═════ DATA LISTING ═════

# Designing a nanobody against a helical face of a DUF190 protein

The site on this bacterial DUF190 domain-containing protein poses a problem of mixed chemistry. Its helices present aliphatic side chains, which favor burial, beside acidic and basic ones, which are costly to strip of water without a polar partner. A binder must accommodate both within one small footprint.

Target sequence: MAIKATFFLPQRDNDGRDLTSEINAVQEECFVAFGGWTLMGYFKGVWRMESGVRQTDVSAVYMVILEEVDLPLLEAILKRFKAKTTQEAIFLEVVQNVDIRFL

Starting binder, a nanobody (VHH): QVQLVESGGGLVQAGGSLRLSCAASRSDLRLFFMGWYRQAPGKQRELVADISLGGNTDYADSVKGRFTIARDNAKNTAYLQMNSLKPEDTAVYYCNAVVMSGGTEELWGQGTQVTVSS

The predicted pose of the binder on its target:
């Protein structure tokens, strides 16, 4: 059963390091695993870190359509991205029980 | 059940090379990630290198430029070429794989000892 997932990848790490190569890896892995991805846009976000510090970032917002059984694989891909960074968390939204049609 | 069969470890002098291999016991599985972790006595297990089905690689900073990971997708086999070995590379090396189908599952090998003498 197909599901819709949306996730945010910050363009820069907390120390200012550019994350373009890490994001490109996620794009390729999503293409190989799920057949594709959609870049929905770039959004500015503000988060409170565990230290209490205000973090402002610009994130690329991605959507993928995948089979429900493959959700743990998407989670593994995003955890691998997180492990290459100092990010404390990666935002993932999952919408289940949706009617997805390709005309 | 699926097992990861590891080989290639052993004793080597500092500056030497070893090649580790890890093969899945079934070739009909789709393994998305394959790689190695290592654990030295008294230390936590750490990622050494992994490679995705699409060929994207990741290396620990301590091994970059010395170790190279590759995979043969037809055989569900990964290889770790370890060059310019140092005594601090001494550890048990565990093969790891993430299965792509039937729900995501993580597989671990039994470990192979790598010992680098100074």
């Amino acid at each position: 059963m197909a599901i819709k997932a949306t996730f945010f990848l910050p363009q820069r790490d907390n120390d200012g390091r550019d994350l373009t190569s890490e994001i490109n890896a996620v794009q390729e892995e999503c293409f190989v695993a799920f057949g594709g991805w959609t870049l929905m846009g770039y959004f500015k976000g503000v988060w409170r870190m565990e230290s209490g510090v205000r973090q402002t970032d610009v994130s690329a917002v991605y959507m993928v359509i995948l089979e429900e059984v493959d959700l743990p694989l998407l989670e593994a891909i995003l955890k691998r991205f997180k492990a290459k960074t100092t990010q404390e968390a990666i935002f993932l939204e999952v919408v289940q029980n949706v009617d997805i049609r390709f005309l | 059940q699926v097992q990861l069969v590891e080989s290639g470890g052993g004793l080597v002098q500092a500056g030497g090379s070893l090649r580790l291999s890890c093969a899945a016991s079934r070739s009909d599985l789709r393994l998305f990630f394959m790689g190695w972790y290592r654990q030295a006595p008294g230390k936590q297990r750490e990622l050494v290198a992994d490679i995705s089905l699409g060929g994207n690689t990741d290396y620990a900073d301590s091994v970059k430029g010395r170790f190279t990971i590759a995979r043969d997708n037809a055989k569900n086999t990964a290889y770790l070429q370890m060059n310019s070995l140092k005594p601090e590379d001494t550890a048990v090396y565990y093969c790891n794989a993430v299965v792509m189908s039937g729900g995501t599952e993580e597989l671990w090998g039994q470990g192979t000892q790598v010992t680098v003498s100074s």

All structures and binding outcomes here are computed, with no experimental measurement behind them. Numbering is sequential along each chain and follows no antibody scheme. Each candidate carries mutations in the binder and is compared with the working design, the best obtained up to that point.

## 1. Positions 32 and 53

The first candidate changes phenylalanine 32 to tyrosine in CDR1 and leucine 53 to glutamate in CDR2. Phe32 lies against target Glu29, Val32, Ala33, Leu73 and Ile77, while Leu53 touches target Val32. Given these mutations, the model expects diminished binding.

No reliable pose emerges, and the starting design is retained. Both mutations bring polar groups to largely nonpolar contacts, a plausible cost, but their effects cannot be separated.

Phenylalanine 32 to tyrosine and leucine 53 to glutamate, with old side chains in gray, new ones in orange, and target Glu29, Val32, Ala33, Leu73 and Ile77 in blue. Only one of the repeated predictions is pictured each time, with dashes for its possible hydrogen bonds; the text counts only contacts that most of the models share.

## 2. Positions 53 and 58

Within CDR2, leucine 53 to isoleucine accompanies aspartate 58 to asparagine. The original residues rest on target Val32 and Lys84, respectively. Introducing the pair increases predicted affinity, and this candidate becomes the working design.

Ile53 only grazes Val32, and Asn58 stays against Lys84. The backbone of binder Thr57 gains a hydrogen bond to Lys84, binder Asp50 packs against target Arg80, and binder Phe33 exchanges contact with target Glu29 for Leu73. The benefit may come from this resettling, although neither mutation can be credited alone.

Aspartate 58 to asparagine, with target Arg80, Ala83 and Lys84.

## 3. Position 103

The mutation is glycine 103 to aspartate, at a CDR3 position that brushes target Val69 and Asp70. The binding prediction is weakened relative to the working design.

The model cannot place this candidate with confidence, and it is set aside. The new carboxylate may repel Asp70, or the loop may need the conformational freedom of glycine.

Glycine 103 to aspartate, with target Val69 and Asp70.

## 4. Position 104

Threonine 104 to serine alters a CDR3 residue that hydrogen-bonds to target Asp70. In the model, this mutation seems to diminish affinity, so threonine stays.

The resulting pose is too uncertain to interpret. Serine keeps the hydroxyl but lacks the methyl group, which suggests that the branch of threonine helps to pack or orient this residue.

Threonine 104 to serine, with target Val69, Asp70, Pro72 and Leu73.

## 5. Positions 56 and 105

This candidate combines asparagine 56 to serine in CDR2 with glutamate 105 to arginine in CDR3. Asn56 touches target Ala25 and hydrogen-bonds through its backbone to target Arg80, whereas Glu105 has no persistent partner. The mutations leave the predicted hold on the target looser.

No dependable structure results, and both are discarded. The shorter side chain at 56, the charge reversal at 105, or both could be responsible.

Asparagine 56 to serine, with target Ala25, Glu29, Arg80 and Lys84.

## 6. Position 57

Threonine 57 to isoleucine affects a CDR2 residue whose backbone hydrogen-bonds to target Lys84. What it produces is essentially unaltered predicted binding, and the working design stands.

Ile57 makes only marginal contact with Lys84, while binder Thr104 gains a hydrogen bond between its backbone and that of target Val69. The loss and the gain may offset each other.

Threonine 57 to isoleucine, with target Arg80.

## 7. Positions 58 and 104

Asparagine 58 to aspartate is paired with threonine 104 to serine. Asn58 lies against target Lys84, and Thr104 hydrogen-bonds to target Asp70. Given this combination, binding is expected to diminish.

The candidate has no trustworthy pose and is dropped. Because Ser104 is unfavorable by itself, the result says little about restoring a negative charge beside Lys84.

═════
═════ DATA LISTING ═════

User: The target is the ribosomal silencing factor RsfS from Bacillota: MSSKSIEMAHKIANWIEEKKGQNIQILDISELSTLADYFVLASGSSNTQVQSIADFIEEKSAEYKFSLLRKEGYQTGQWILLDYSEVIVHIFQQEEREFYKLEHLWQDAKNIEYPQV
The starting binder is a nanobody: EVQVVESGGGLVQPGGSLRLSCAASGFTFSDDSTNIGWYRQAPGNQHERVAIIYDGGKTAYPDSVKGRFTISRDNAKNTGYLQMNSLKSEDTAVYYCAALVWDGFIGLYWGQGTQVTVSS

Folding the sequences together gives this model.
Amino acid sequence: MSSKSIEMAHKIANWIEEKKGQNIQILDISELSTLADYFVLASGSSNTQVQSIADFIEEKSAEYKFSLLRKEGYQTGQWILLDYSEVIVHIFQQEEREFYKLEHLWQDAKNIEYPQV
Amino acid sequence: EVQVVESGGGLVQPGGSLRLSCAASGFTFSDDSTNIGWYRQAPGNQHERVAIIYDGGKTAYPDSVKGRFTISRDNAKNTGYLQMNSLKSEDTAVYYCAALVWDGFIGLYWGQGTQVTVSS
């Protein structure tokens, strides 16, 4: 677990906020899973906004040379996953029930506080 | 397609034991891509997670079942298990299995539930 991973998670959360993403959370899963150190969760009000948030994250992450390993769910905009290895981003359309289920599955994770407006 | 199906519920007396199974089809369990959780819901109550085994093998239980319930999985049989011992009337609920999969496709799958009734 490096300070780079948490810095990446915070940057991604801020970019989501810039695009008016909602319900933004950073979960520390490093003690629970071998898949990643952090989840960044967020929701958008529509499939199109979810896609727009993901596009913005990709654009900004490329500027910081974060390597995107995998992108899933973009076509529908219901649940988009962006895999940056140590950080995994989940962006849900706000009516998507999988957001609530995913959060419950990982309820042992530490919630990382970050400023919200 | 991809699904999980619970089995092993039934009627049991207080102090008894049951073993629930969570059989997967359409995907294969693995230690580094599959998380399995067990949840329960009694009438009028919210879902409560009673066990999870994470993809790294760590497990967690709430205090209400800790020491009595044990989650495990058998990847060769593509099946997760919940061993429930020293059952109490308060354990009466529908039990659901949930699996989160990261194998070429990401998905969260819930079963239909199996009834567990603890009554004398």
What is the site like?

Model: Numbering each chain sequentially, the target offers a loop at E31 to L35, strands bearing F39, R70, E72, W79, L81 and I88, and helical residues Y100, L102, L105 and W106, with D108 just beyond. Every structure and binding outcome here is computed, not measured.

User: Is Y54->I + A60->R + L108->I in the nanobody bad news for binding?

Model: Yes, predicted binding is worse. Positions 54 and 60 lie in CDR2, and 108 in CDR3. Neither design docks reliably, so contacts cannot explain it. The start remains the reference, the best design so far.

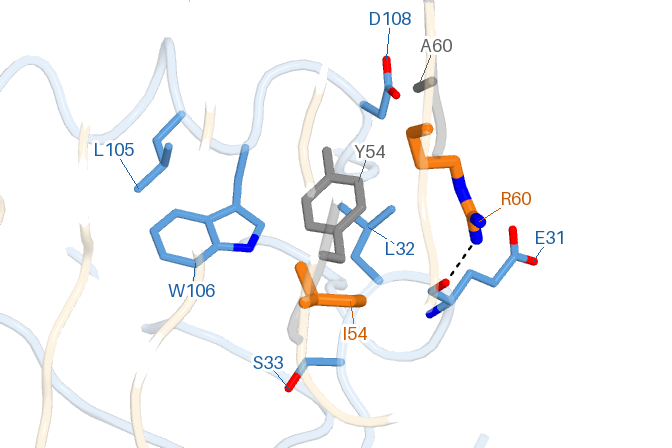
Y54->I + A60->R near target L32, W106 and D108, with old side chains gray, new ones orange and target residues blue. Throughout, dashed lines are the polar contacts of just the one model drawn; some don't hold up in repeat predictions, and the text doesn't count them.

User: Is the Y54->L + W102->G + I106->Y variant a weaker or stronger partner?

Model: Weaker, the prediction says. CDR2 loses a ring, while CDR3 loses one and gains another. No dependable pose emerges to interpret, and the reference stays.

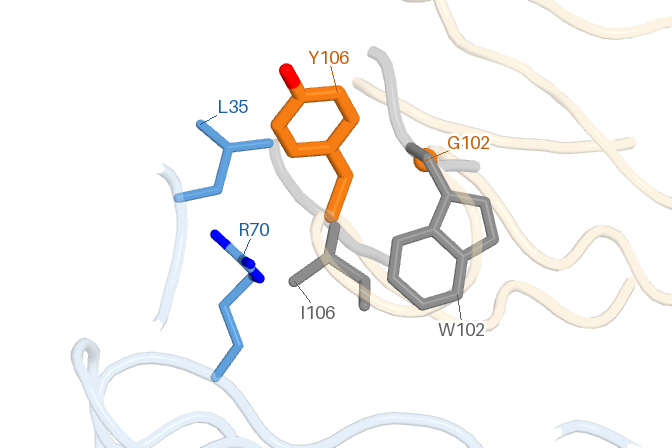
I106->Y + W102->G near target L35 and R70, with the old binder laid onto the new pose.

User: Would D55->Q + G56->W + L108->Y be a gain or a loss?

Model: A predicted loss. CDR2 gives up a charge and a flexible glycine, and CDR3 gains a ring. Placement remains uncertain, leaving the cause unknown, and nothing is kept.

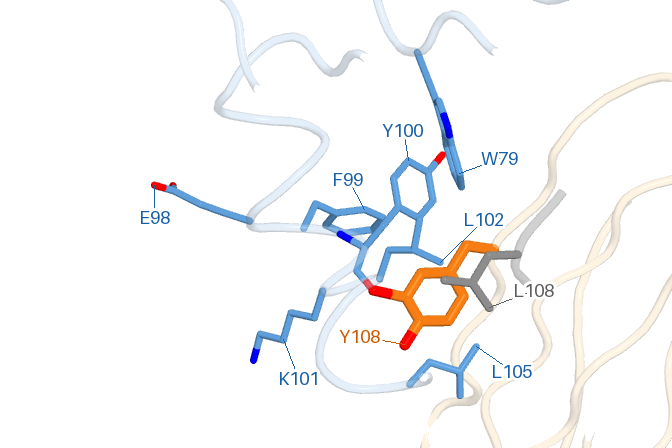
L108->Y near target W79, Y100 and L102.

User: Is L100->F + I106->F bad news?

═════

* **TASK DIRECTIONS**
Report how many lines above include "news". Nothing else.

* **SOLUTION**
2